Receivers designed for a single frequency at a time can only process one signal at a time from a single transmitter. Such wireless circuits are often used in remote-control applications or as keyless-entry systems in automobiles. When more than one signal is transmitted at the same frequency and at the same time, the signals will jam and interfere with each other, and the receiver will fail to receive either signal because of the interference.
When an application requires that multiple signals be transmitted and received within the same frequency, some form of TDM arrangement is often applied to prevent the short bursts of signals at the same frequency from transmitting at the same time. By offsetting multiple signals even by short durations, interference from unwanted signals can be avoided and the multiple signals are able to share the same frequency or even a narrow-bandwidth frequency channel.
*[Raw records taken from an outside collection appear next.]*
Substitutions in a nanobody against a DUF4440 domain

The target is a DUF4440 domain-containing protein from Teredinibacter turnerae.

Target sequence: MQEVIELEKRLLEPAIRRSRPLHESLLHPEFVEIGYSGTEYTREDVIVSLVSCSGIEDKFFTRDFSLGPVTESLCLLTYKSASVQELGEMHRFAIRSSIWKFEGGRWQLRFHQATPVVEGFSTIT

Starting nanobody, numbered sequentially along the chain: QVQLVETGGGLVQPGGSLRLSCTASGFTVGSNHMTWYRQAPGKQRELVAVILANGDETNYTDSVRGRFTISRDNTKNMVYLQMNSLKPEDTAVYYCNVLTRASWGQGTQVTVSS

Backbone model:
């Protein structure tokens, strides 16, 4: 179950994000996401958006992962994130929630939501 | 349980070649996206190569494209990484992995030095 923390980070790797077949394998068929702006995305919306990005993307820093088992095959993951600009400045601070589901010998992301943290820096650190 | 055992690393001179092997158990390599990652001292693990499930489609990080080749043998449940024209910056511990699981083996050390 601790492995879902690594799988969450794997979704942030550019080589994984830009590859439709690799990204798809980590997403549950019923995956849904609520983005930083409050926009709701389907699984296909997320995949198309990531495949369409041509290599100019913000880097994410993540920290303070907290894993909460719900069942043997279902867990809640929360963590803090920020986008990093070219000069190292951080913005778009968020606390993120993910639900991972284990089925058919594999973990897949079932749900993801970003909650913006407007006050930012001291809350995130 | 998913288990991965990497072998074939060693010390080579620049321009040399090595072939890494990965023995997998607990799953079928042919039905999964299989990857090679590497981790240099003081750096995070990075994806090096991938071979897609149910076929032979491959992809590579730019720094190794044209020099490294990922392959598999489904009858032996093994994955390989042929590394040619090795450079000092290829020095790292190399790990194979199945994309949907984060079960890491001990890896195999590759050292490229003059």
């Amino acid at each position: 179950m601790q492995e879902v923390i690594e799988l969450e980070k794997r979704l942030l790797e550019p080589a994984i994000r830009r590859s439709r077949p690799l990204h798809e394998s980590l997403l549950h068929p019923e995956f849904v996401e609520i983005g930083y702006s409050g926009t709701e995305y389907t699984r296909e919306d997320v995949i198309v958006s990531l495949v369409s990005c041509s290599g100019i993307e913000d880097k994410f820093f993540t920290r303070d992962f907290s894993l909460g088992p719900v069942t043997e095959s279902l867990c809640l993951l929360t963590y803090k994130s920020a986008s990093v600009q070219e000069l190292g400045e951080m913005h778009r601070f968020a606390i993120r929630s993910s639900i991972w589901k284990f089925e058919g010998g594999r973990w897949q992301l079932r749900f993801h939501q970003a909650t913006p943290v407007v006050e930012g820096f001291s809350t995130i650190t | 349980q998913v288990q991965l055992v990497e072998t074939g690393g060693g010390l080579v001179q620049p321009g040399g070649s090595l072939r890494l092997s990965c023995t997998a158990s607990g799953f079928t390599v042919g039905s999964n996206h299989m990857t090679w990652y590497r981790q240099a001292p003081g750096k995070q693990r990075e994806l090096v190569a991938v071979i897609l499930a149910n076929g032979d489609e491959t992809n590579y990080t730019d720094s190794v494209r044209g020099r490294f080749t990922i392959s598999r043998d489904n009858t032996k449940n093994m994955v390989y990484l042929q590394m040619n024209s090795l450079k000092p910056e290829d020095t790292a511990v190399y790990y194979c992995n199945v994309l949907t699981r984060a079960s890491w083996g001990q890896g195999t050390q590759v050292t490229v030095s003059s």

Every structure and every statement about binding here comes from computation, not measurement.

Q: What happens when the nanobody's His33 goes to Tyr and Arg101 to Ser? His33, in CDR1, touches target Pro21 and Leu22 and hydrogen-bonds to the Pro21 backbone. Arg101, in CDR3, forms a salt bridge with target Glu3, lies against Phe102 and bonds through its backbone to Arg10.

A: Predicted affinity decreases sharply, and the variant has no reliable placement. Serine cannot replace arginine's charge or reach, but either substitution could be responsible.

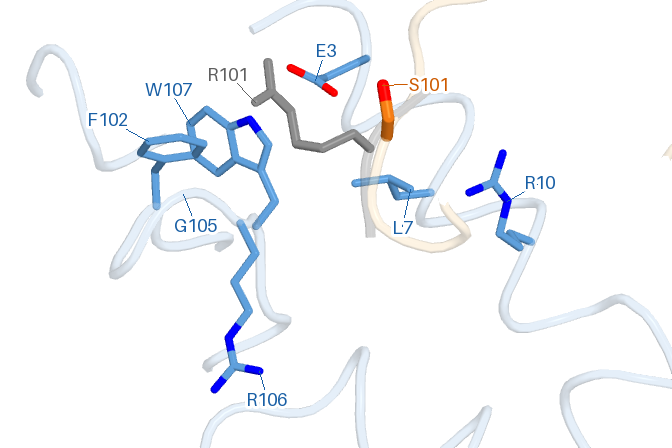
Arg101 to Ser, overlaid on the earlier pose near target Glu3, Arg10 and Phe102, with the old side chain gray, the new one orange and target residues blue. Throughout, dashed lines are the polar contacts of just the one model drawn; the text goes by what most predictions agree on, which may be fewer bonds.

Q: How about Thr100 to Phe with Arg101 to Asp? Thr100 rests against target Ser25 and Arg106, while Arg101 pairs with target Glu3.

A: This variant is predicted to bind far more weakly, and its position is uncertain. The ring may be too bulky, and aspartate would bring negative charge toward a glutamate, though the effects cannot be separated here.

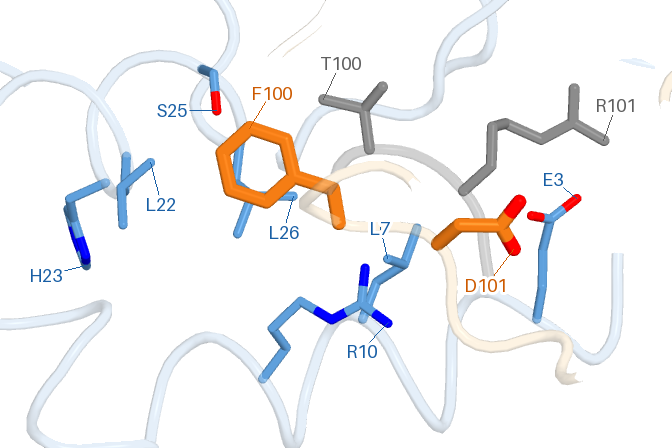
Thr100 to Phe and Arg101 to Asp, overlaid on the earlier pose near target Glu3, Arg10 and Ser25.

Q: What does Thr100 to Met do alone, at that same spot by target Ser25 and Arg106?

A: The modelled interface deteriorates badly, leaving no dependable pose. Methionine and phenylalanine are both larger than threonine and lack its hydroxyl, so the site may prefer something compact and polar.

How does one locate unwanted signals within an operating environment? One of the best tools is a portable spectrum analyzer (Fig. 3), available from several high-frequency instrument suppliers (see, for example, "Instruments Bring the Value to Precision Measurements") and covering many different frequency ranges, through millimeter-wave (mmWave) frequencies. An analyzer with sufficient measurement bandwidth, when used with an antenna that covers the frequency range of interest and is as low in frequency as possible (to look for fundamental-frequency sources of harmonic signals that may be falling into the desired frequency band), can be used to measure the power levels of RF/microwave signals present in that operating environment. It also will likely display those signals along with a desired signal to compare the frequency congestion and power levels of the different signals.
In addition, the portability of the analyzer and antenna may make it possible to move the measurement rig in different directions to identify when the signal levels of the interference increase. This helps locate the source of the unwanted, interfering signals, especially if within a home or an office.
As frequency spectrum use moves higher in frequency, into the millimeter-wave (mmWave) bands from 30 to 300 GHz, the intention by the FCC and other frequency-management organizations is to prevent interference as much as possible. Although the mmWave frequency range is currently uncongested, the same was once true at many RF and microwave frequency bands, such as 2.4 to 2.5 GHz.
These higher-frequency mmWave signals, whether for emerging applications like 5G cellular communications or automated driver-assistance systems (ADAS) for future autonomous driverless vehicles, are subject to many of the same traits as lower-frequency signals. Such mmWave signals can result in interference and generation of unwanted signals if improperly managed. In ADAS systems, of course, unwanted signals such as second harmonics of 30-GHz signals can generate 60-GHz signals that may cause traffic safety problems.